Results: Examination of CLR01's effect on tubulin polymerization, representing normal protein assembly, showed disruption of the process only when 55-fold excess CLR01 was used, supporting the compound's putative "process-specific" mechanism of action.A single-injection of 100 mg/kg CLR01 in mice - 2,500-fold higher than the efficacious dose reported previously, induced temporary distress and liver injury, but no mortality. Daily injection of doses up to 10 mg/kg did not produce any signs of toxicity, suggesting a high safety margin.The brain penetration of CLR01 was found to be 1 - 3% of blood levels depending on age. Though CLR01 was almost completely removed from the blood by 8 h, unexpectedly, brain levels of CLR01 remained steady over 72 h.

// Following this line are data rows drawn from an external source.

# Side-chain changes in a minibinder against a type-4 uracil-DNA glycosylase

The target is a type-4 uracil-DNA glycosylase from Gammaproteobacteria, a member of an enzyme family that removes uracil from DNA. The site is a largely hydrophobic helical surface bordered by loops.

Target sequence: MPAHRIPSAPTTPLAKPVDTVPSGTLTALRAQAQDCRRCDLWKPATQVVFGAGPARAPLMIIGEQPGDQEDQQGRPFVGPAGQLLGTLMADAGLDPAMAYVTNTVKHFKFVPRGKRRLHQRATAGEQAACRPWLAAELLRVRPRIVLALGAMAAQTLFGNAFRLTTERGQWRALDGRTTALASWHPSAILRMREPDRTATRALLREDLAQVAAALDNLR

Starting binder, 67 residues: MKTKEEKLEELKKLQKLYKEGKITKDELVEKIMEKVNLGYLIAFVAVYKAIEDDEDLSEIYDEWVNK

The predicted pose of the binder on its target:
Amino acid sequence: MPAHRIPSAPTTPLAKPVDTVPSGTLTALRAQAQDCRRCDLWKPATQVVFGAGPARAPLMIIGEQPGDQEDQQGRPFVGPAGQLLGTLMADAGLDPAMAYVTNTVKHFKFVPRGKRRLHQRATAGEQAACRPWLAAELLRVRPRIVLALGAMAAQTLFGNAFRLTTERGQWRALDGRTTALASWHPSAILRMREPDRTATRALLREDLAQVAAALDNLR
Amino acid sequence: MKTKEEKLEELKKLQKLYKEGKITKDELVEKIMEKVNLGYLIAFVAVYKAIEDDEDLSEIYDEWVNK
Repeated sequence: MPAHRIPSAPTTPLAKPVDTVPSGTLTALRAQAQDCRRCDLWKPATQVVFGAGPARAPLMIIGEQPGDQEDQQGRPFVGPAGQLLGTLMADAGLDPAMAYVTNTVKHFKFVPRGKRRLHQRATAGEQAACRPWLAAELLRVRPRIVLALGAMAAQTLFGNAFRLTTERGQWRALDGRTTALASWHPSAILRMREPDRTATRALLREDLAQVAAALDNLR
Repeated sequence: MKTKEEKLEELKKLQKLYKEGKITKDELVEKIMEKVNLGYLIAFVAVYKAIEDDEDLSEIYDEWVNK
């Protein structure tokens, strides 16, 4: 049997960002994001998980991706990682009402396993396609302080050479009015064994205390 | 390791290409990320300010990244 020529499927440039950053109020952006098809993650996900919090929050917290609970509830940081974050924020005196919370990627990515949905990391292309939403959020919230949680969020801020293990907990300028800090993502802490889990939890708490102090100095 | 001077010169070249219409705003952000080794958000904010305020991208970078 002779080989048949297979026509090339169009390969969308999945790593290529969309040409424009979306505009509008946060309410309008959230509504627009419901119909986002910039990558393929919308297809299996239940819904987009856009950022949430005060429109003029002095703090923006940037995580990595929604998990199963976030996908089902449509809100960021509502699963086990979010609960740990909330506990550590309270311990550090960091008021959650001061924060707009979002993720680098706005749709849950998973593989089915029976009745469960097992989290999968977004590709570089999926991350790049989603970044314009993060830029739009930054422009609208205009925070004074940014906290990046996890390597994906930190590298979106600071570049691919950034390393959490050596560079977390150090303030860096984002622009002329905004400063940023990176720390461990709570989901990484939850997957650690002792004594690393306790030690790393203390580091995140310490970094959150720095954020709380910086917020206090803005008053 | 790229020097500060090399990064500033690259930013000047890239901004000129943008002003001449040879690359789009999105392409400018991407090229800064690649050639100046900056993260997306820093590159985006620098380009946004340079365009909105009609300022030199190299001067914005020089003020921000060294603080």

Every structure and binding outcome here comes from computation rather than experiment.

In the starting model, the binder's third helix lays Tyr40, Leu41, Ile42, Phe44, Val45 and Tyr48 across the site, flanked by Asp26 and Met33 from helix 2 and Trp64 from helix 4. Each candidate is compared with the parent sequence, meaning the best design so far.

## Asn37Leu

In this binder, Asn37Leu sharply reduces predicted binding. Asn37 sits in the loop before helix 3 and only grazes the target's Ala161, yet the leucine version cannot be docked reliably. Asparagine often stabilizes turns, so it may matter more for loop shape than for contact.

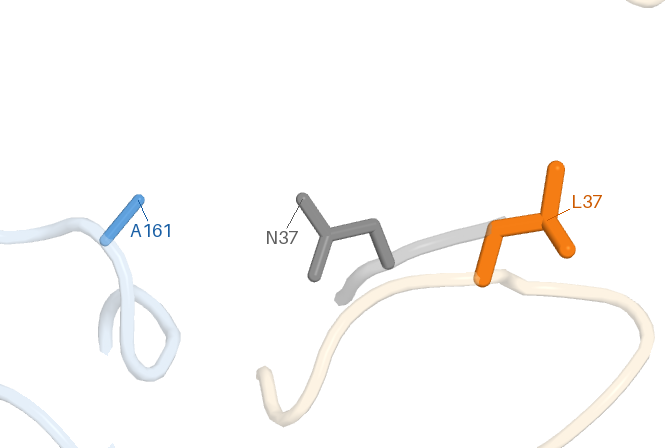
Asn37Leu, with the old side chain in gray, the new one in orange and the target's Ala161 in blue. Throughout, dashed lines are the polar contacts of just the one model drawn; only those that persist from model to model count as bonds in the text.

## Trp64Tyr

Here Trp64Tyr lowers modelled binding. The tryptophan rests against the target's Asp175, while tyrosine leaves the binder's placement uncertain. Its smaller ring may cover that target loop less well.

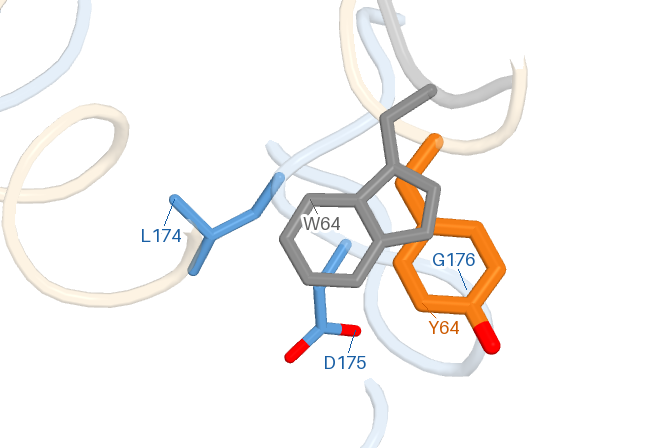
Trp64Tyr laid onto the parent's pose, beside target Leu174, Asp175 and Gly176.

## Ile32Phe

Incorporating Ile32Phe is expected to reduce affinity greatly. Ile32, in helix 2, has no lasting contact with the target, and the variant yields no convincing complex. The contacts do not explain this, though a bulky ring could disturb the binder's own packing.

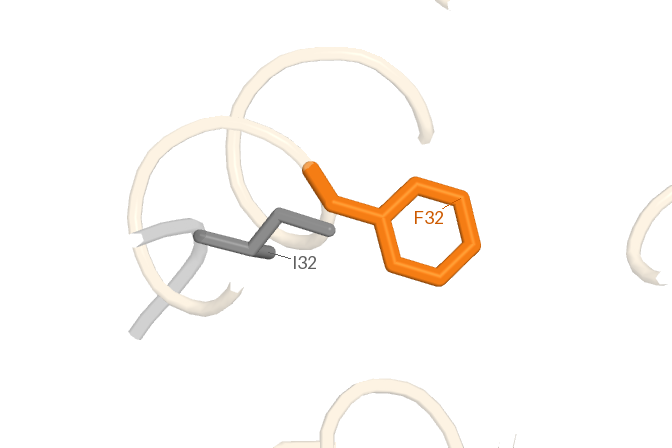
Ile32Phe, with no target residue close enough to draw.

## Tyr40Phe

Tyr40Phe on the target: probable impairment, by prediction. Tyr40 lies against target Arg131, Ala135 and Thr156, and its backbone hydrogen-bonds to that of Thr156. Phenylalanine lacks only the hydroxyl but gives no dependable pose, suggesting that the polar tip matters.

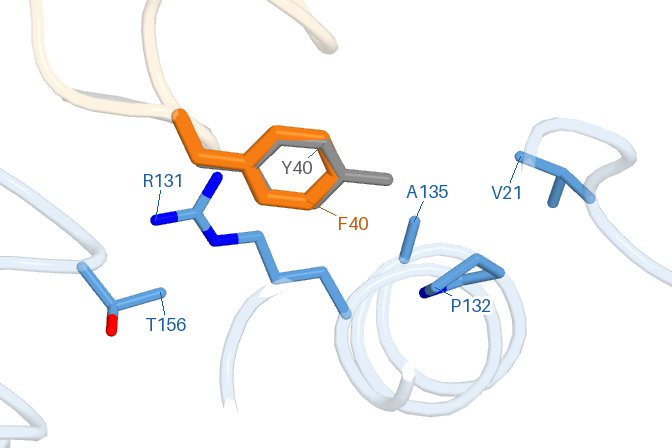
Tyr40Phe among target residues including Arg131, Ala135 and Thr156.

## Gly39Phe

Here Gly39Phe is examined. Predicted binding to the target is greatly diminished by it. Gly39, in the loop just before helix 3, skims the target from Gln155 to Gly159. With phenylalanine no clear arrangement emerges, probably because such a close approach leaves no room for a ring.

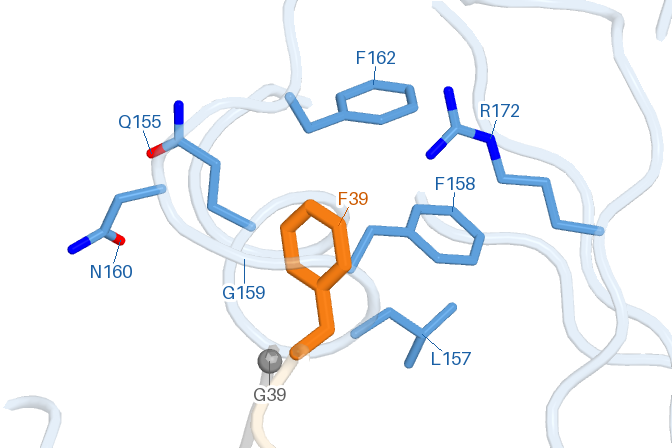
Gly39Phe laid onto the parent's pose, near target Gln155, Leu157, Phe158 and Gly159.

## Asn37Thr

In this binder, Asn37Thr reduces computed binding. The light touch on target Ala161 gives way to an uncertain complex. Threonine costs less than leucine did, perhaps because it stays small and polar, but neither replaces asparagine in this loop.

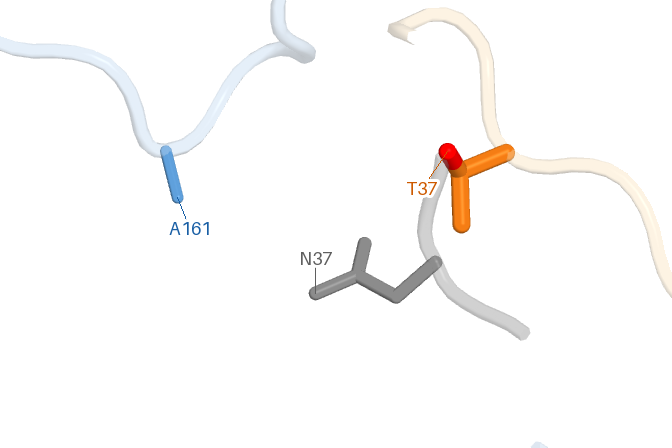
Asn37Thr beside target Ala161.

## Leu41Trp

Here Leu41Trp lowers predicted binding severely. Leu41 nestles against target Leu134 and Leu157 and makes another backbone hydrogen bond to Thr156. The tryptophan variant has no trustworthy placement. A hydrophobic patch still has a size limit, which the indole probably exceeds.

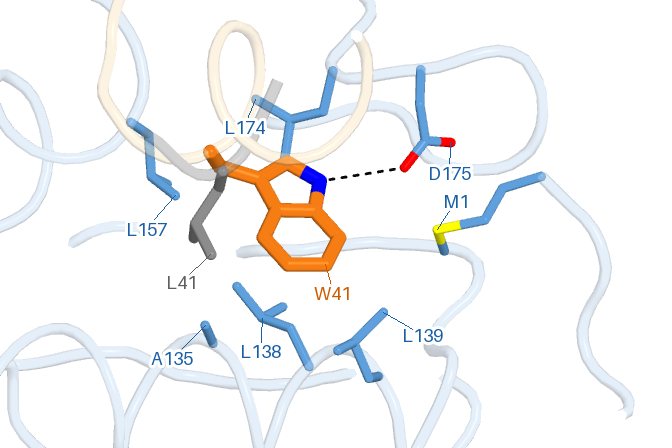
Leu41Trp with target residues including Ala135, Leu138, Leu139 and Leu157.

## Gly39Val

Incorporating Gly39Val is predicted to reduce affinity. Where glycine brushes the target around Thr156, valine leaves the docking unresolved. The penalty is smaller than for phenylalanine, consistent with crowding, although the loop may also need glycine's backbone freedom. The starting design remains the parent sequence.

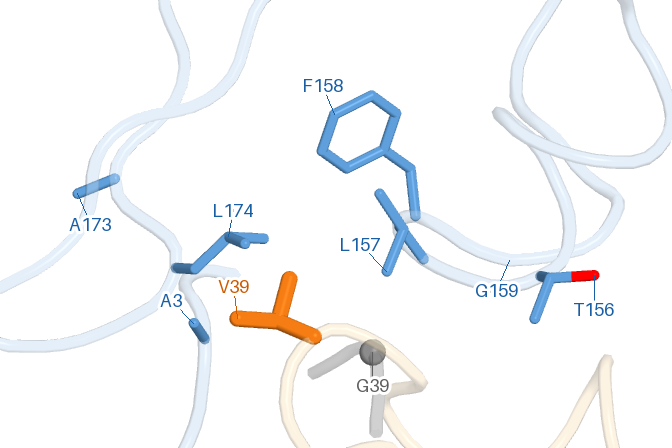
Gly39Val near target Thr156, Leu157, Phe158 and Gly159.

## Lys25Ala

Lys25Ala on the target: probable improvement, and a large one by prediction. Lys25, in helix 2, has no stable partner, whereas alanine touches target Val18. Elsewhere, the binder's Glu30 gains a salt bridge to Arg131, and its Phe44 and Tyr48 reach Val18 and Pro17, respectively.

Conclusion: Estimation of brain levels compared to amyloid β-protein concentrations reported previously suggest that the stoichiometry obtained in vitro and in vivo is similar, supporting the mechanism of action of CLR01.The favorable safety margin of CLR01, together with efficacy shown in multiple animal models, support further development of CLR01 as a disease-modifying agent for amyloidoses.

Figure 1

Schematic representation of the interaction between CLR01 and Lys. CLR01 is depicted in blue and Lys in black. The Coulombic attraction between a negatively charged phosphate group at the bridgehead of CLR01 and the positively charged ϵ-NH₃⁺ group of Lys is illustrated in cyan. The binding is stabilized also by hydrophobic interaction between the hydrocarbon side arms of CLR01 and the butylene chain of the Lys.

Figure 2

Impact of CLR01 on tubulin polymerization. Tubulin was allowed to polymerize in the absence or presence of increasing concentrations of CLR01. Perturbation of the polymerization was observed only at 1,000 μM CLR01. The data are an average of three independent experiments and are shown as mean ± SEM.

Figure 3

Liver histopatholologic analysis of mice 24 h following a single IP injection of CLR01. Hepatocytes from A) vehicle-treated, and B) 10-mg/kg-treated mice show moderate amounts of glycogen vacuolation. C) Zone-1 hepatocytes from 100-mg/kg-treated mice show glycogen vacuolation. Zone-2 hepatocytes are normal sized. Zone-3 hepatocytes are pale with granular eosinophilic cytoplasm and some nuclei show pyknosis.

Figure 4

CLR01 plasma concentration following different routes of administration. The graph shows levels of CLR01 in plasma by intravenous (black line) or subcutaneous (blue line) injection at 1 mg/kg, or by oral gavage (red line) at 10 mg/kg over 24 h. Data are given as mean ± SD.

Figure 5

Correction for radioactivity from residual blood in the brain. Comparison of brain perfusion to remove residual blood with subtraction of calculated levels of blood radioactivity at 10 μl of blood per g of brain tissue. Data are given as mean ± SEM. The results were not significantly different and the subtraction method was used in the following experiments.

Figure 6

Blood CLR01 levels in young, middle-aged, and old WT and 3×Tg mice. CLR01 radioactivity levels, measured by scintillation counting, are given as CPM per ml of blood for the six mouse groups between 0.5 - 24 h. At 8 h post administration CLR01 levels drop to 5 - 10% of values observed at 0.5 h. Data are given as mean ± SEM.

Figure 7

Percent brain penetration of CLR01 at 1 h. Percent of CLR01 radioactivity per g of brain was calculated as a function of blood radioactivity levels per ml at 1 h following IV administration of CLR01 ((CPM/g)/(CPM/ml) × 100). Data are given as mean ± SEM. *p < 0.05.

Figure 8

Brain CLR01 levels in young, middle-aged, and old WT and 3×Tg mice. CLR01 radioactivity levels are given per g of brain. Most group × time combinations fall between 10,000 - 20,000 CPM/g (marked with red lines). Double injection studies in aged WT mice show on average double the radioactivity levels of single injection group, 22 m WT. Aged WT mice dosed with 5× the amount of CLR01, show on average 5-times the radioactivity levels of the 1× group, 22 m WT. Data are given as mean ± SEM.

Figure 9

CLR01 dephosphorylation. Molecular structure of theoretical successive CLR01 dephosphorylations at the bridgehead to monophosphate and then to hydroquinone.